No other public servants, active or retired, are forced to go to government-owned hospitals for care. So why are veterans?

Public disgust with the veterans health system came to the fore in 2014 amid reports that at least 40 veterans had died while waiting for care that took too long to get.

Subsequent research found the problem was systemic: On average, veterans were having to wait three months just to see a primary care physician, while other Americans typically waited three days, less if they were sick.

The rot in the VA system goes much deeper, and much further back, as the late Ronald Hamowy, author of “Government and Public Health in America,” documented in a 2010 Independent Institute study.

In 1949, for example, a commission led by former President Herbert Hoover criticized VA plans to spend more than $1 billion on new hospitals - almost $10 billion in current dollars - while existing hospitals were underutilized and the Army and Navy also were building facilities.

After all, building VA hospitals is not a medical necessity; it’s a jobs program, intended to curry favor with local members of Congress and assure the VA’s place at the public trough.

After the 2014 scandal, Congress decided to throw $17 billion more at the failed agency.
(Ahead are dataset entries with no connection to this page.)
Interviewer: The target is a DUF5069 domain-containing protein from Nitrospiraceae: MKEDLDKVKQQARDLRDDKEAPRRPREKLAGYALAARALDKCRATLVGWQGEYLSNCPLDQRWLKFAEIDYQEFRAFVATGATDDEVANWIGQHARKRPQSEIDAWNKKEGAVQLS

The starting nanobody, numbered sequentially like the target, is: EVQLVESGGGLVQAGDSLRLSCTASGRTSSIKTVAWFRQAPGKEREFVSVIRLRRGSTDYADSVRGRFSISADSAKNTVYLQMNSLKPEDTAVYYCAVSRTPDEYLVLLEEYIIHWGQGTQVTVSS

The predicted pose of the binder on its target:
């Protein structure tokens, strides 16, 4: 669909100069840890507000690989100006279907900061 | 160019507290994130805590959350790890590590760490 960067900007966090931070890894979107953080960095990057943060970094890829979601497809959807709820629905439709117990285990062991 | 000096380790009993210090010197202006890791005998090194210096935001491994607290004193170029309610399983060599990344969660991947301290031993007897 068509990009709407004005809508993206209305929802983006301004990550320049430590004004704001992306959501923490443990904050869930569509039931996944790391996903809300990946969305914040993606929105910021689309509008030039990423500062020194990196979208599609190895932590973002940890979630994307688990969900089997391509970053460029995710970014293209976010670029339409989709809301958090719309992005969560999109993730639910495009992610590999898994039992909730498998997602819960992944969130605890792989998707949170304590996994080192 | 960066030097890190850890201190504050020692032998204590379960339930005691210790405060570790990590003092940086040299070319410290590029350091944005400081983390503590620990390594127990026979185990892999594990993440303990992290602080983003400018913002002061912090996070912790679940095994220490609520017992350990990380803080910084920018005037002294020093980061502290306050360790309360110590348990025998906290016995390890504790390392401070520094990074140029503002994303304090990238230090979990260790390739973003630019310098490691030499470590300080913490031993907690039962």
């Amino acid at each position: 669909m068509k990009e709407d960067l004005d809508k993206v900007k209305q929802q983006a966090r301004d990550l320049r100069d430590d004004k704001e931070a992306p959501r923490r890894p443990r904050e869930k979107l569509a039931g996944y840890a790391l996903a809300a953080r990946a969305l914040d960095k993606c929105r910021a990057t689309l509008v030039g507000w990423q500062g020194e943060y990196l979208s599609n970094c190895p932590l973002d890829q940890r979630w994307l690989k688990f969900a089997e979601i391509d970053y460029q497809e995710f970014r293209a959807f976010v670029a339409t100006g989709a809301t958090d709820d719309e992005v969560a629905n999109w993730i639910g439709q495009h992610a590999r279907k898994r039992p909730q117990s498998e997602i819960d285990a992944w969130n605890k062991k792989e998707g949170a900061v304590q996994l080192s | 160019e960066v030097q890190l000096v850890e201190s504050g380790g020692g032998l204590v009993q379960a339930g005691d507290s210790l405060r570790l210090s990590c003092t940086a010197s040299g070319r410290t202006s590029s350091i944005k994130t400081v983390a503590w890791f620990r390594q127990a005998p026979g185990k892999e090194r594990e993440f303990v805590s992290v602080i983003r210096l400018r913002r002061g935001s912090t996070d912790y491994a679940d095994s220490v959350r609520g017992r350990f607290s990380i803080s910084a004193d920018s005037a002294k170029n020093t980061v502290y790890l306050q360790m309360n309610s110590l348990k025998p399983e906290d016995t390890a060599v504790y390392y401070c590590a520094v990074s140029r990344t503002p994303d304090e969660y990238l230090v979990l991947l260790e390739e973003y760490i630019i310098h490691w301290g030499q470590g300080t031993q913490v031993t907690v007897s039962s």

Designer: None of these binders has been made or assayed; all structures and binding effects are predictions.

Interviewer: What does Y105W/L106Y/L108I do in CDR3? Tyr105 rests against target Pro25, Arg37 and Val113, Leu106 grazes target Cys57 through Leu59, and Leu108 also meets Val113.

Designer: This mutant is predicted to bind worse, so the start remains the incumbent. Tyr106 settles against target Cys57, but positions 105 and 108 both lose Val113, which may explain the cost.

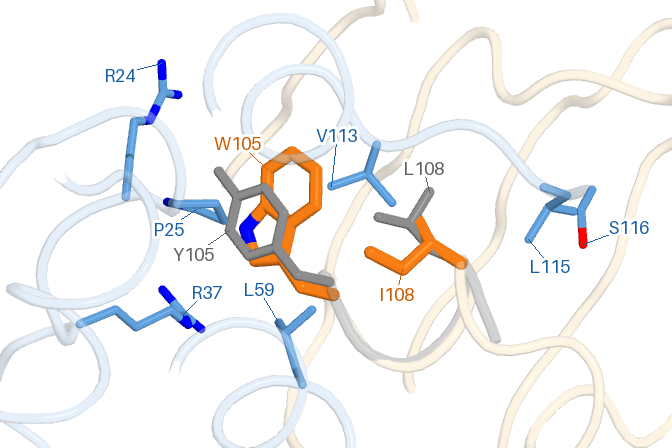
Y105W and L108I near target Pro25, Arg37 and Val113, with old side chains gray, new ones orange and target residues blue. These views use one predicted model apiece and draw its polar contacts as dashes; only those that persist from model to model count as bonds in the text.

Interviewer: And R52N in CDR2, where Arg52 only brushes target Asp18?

Some $10 billion of the total was allocated to a new program that would enable veterans to use private doctors and hospitals when they couldn’t access the VA system.

Branded Veterans Choice, the bailout was camouflaged as a way of providing veterans with additional health care options outside the government bureaucracy.

In a practical sense, though, it does no such thing because many private providers won’t see VA patients, knowing the agency doesn’t pay its bills in full or on time.

Moreover, the private option is available only to veterans who live more than 40 miles from a VA facility or those who have waited more than 30 days for a VA appointment. Further, the private care is still largely coordinated by the VA, which in most cases handles scheduling of appointments and patient records.

One year after Veterans Choice was rolled out, the number of veterans waiting to be treated for everything from Hepatitis C to post-traumatic stress hadn’t gone down. In fact, it had increased 50 percent, according to testimony from VA leaders to the House Committee on Veterans Affairs.

Fewer than 2,000 of the 23,000 new VA employees hired after the funding surge were doctors, a July 2015 report by independent watchdog group Open the Books showed.

Despite all the additional money and new hires, the number of employees in positions of accountability - such as inspector general, auditor or quality-assurance officer - actually declined.

Put simply, the VA responded the way government bureaucracies always do: The additional funding exacerbated the VA’s worst excesses rather than motivate better performance.

As for Veterans Choice, the misnamed reform has entangled more private doctors and hospitals in yet more frustrating paperwork.

The Veterans Choice card forces doctors and hospitals to submit claims to the same inefficient government bureaucracy that can’t provide care in its own facilities.

The VA health system does not need more money. Rather, veterans need more freedom to make their own health care decisions. Give the VA’s hospital budget to the veterans; let them decide which hospitals to use.